TASK GOAL
Give back exactly the stretch of data below from the line holding "A: The pair" through the line holding "Researcher: A tyrosine", both ends included, and leave the remaining lines out.

EXTRACTED MATERIAL
=== Begin Enclosure ===
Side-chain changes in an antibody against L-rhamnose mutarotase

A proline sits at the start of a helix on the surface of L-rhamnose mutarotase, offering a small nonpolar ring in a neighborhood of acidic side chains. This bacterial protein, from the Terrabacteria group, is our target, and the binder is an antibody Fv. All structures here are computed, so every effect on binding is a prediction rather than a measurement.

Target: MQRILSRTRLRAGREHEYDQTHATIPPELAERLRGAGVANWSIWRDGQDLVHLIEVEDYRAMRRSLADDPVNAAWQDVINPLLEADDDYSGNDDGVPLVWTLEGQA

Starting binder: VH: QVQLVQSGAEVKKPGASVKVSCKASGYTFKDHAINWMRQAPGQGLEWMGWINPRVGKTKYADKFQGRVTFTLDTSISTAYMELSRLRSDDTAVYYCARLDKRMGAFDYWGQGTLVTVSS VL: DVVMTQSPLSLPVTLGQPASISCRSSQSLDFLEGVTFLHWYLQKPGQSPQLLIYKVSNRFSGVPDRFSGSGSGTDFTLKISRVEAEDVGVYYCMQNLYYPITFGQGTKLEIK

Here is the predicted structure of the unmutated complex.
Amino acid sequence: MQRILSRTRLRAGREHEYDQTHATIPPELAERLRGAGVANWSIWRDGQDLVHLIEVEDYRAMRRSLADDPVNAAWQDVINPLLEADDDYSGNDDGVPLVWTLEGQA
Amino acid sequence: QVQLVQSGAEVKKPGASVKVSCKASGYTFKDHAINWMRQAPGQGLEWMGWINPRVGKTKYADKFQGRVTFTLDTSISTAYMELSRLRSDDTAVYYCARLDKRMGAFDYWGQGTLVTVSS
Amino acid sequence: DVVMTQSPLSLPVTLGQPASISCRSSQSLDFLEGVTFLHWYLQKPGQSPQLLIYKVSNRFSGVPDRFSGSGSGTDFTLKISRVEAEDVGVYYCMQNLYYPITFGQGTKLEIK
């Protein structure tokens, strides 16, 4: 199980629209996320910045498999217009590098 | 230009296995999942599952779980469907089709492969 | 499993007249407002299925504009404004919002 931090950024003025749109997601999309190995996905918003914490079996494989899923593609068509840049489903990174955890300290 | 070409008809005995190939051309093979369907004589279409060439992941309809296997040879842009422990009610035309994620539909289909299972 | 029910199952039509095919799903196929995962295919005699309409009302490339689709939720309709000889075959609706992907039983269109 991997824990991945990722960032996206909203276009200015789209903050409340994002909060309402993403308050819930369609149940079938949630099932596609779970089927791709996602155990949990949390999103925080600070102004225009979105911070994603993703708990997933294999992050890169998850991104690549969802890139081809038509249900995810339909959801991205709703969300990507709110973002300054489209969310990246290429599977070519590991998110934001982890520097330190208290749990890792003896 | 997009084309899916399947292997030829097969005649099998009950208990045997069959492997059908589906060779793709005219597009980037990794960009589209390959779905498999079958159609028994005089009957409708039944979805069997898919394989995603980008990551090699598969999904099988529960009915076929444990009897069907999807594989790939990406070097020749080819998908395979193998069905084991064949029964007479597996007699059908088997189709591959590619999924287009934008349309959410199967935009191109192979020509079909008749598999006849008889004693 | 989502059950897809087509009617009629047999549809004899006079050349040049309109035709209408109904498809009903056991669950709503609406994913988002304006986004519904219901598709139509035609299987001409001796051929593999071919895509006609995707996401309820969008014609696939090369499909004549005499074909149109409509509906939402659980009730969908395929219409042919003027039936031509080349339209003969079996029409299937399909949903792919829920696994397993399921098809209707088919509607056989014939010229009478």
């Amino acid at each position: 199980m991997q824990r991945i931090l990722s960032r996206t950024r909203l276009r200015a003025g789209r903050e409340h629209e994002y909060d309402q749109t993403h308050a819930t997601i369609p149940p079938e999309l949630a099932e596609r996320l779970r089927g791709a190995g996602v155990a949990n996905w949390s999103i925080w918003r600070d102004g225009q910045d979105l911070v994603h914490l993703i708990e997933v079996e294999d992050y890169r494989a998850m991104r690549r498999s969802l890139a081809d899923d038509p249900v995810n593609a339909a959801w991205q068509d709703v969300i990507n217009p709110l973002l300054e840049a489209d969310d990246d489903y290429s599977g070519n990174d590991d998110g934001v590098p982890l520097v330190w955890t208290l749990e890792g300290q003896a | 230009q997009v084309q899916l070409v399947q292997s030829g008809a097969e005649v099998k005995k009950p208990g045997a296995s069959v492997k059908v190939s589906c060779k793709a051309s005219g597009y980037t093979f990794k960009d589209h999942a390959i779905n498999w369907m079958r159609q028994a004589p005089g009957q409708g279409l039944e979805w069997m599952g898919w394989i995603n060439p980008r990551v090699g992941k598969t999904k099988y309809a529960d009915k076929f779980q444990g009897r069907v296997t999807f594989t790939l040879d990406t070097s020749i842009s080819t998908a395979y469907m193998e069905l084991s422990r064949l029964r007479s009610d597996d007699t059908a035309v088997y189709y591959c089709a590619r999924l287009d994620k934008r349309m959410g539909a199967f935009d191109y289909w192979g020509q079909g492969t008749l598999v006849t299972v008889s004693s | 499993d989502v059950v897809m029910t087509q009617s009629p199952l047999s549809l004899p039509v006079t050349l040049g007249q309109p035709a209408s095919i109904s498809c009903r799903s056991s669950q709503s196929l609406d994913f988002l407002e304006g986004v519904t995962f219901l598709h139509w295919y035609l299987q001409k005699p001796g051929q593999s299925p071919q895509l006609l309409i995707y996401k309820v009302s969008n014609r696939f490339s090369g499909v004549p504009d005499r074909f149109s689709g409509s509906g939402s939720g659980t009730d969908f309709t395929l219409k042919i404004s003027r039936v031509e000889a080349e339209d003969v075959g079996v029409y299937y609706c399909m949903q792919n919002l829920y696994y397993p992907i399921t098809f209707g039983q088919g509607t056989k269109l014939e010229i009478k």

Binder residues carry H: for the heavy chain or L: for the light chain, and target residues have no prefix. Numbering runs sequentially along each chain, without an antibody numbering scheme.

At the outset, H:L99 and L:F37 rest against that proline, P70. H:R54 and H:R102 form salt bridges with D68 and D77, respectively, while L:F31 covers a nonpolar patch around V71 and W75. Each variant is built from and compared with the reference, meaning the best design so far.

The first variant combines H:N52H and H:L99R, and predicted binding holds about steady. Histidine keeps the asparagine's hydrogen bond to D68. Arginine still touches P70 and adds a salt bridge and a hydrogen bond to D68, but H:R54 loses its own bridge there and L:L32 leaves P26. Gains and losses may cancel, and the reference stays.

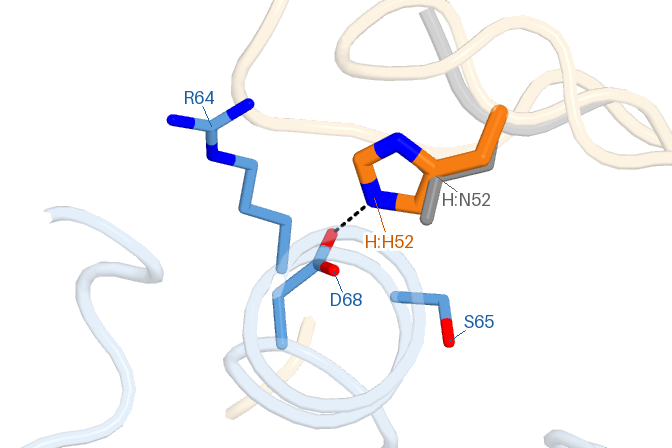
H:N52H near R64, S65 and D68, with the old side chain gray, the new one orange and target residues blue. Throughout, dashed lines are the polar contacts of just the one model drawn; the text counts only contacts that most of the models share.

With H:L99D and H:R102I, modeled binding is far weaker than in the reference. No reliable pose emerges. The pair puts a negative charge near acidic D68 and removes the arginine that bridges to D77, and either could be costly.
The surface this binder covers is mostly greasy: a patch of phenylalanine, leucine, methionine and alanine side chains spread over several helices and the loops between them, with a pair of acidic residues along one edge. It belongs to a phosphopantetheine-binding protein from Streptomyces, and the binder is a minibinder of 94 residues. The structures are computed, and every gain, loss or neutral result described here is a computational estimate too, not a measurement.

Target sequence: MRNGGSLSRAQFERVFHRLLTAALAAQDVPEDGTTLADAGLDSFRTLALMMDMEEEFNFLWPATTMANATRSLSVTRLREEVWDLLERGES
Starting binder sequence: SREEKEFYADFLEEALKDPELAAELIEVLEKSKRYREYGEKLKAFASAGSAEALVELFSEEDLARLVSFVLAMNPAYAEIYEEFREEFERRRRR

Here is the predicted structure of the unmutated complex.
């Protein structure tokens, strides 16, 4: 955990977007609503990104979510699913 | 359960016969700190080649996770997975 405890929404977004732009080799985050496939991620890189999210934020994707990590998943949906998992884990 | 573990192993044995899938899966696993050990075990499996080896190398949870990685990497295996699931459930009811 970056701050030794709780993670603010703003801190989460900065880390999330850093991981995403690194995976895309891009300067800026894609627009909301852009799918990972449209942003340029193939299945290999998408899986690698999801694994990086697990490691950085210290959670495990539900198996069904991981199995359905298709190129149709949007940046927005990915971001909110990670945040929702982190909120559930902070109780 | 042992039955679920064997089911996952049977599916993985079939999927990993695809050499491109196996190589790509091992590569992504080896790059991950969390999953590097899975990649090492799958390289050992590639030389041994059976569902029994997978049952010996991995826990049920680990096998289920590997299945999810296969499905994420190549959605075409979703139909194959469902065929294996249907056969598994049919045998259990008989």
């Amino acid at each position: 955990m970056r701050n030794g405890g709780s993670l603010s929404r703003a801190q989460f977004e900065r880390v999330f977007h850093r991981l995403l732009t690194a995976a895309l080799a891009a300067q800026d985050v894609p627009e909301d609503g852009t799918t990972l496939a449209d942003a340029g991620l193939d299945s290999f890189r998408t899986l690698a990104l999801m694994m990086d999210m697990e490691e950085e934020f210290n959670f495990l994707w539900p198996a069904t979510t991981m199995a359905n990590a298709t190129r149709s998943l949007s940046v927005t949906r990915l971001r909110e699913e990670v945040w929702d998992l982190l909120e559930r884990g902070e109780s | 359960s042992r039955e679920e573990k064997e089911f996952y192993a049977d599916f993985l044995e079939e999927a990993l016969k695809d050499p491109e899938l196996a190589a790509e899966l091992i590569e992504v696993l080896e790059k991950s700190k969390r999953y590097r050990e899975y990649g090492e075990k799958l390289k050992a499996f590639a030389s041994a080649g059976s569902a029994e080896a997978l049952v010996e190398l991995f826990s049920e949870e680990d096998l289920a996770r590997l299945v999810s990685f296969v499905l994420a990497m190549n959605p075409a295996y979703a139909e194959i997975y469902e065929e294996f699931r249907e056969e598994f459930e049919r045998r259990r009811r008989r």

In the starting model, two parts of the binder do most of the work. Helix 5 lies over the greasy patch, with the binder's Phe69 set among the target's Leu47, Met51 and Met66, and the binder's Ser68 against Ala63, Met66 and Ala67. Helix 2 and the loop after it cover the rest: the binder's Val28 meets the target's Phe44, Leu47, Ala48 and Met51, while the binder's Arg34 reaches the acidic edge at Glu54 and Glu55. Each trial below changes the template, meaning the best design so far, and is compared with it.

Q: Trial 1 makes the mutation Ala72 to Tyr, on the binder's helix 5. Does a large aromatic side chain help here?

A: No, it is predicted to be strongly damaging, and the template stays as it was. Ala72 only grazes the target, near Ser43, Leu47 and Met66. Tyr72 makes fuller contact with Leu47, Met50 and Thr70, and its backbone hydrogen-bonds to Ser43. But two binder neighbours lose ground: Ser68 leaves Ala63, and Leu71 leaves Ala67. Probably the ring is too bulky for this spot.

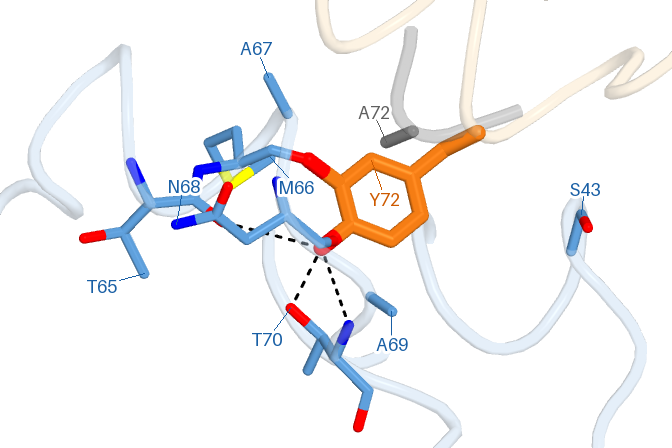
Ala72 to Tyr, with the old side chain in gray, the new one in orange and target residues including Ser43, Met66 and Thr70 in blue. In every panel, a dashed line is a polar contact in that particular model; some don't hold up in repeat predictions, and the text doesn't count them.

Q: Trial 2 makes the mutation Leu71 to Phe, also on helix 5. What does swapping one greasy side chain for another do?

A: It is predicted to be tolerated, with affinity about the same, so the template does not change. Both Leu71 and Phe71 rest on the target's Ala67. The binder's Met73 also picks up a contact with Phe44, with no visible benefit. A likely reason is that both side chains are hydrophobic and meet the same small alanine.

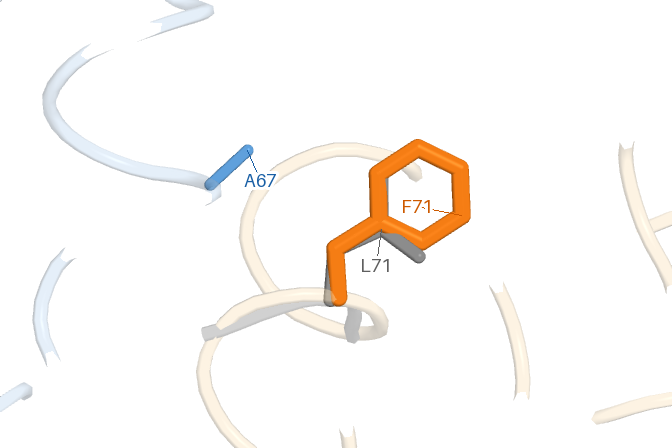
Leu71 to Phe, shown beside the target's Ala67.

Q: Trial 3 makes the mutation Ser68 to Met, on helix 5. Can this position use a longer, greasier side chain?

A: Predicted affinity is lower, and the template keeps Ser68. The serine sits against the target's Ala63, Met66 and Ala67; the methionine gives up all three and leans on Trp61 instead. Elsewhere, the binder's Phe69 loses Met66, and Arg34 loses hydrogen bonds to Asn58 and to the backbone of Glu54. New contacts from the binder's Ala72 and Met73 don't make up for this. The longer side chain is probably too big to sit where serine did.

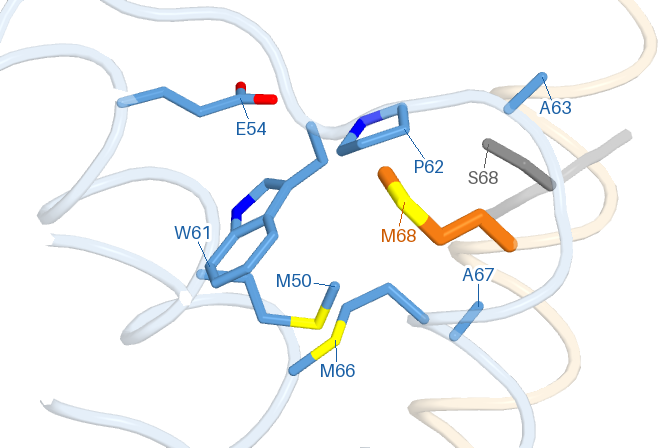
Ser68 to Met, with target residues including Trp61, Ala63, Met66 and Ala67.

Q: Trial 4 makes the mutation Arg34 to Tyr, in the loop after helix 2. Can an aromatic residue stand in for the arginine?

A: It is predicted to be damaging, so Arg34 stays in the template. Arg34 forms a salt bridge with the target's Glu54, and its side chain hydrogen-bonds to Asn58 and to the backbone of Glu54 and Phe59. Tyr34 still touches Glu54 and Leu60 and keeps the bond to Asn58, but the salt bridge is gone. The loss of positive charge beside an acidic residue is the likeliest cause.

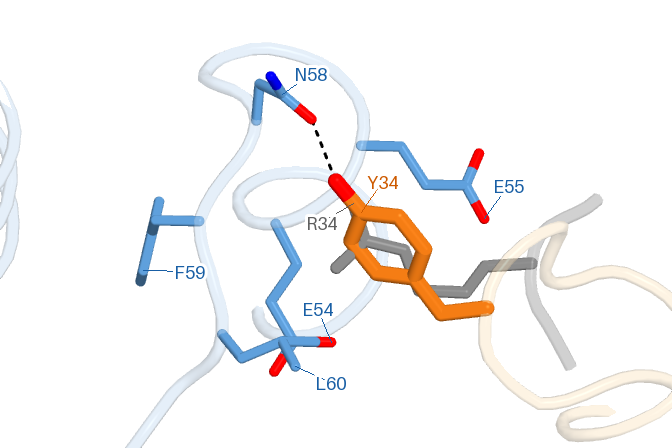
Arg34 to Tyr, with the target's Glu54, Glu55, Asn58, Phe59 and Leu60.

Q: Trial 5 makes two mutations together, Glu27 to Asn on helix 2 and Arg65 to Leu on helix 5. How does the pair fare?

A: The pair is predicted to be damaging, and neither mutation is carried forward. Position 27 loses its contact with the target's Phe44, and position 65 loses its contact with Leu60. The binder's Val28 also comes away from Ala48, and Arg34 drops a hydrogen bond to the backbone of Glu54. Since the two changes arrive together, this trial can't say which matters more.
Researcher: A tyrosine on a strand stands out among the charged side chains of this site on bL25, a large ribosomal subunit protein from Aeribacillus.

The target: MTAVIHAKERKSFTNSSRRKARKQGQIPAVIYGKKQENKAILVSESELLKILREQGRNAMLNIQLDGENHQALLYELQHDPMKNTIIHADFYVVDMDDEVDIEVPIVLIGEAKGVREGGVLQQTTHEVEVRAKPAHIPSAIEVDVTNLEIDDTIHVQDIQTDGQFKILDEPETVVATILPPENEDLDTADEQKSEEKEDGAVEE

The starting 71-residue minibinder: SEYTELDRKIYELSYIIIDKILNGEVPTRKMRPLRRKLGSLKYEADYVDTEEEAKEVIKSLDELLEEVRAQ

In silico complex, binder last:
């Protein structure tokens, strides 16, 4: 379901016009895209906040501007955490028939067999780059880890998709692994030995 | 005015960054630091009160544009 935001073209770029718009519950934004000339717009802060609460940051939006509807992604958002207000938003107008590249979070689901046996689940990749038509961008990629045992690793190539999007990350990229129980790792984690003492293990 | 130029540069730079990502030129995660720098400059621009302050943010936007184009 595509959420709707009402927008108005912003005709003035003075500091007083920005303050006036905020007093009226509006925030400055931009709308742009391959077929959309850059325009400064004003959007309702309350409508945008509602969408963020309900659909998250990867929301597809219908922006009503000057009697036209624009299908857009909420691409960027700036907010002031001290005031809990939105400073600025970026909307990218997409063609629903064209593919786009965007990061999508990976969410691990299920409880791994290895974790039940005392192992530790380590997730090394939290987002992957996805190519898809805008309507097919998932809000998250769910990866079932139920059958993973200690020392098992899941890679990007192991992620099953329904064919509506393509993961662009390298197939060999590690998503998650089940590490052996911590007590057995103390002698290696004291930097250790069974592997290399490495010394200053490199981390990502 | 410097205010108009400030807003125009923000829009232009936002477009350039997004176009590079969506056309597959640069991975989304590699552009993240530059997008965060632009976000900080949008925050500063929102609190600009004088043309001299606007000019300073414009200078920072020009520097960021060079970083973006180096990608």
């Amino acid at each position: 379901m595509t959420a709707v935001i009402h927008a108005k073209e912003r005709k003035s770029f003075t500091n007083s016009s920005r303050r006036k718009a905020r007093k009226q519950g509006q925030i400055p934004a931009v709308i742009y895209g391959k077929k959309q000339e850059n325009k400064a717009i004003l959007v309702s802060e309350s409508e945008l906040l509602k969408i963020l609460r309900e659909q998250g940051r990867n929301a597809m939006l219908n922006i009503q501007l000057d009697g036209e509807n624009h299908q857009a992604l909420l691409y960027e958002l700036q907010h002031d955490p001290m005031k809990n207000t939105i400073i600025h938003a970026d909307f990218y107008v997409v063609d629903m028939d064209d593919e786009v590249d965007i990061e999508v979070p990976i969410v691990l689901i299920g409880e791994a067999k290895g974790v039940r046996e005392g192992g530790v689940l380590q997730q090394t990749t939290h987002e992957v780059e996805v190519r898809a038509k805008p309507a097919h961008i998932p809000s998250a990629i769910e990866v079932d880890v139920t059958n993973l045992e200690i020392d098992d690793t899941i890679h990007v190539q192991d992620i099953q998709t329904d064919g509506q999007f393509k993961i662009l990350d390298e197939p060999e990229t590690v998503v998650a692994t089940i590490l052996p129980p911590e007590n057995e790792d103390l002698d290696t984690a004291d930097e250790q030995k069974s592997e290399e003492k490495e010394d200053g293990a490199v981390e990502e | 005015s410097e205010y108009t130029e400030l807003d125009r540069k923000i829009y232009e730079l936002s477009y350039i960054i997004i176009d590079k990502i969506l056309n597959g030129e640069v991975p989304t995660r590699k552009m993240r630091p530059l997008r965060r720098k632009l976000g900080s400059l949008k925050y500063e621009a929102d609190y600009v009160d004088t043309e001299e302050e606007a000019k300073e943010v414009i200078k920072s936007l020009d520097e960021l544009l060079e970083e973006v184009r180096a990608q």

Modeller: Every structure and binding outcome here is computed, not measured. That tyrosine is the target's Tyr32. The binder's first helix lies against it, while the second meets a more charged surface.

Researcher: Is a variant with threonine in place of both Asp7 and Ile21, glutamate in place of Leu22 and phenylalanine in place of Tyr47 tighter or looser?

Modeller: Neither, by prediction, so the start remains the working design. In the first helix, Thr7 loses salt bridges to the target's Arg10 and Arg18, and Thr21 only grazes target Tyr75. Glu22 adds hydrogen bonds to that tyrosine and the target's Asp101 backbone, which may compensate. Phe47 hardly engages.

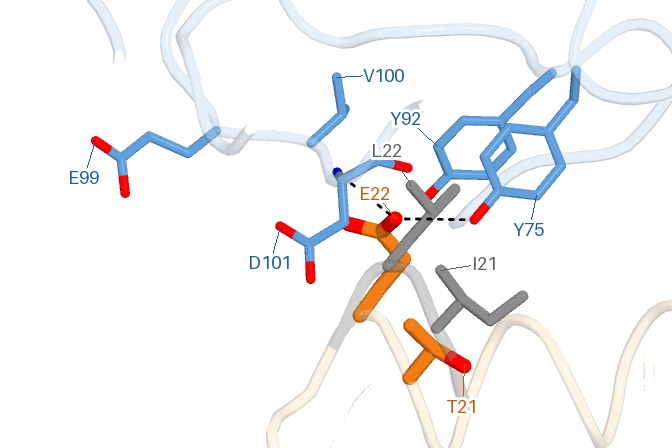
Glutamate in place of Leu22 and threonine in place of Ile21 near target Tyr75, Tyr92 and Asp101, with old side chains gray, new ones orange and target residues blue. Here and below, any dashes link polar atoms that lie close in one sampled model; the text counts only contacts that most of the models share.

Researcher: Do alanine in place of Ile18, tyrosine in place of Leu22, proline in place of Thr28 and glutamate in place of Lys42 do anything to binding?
=== End Enclosure ===
SOLUTION FOR THIS TASK
A: The pair is predicted to be damaging, and neither mutation is carried forward. Position 27 loses its contact with the target's Phe44, and position 65 loses its contact with Leu60. The binder's Val28 also comes away from Ala48, and Arg34 drops a hydrogen bond to the backbone of Glu54. Since the two changes arrive together, this trial can't say which matters more.
Researcher: A tyrosine on a strand stands out among the charged side chains of this site on bL25, a large ribosomal subunit protein from Aeribacillus.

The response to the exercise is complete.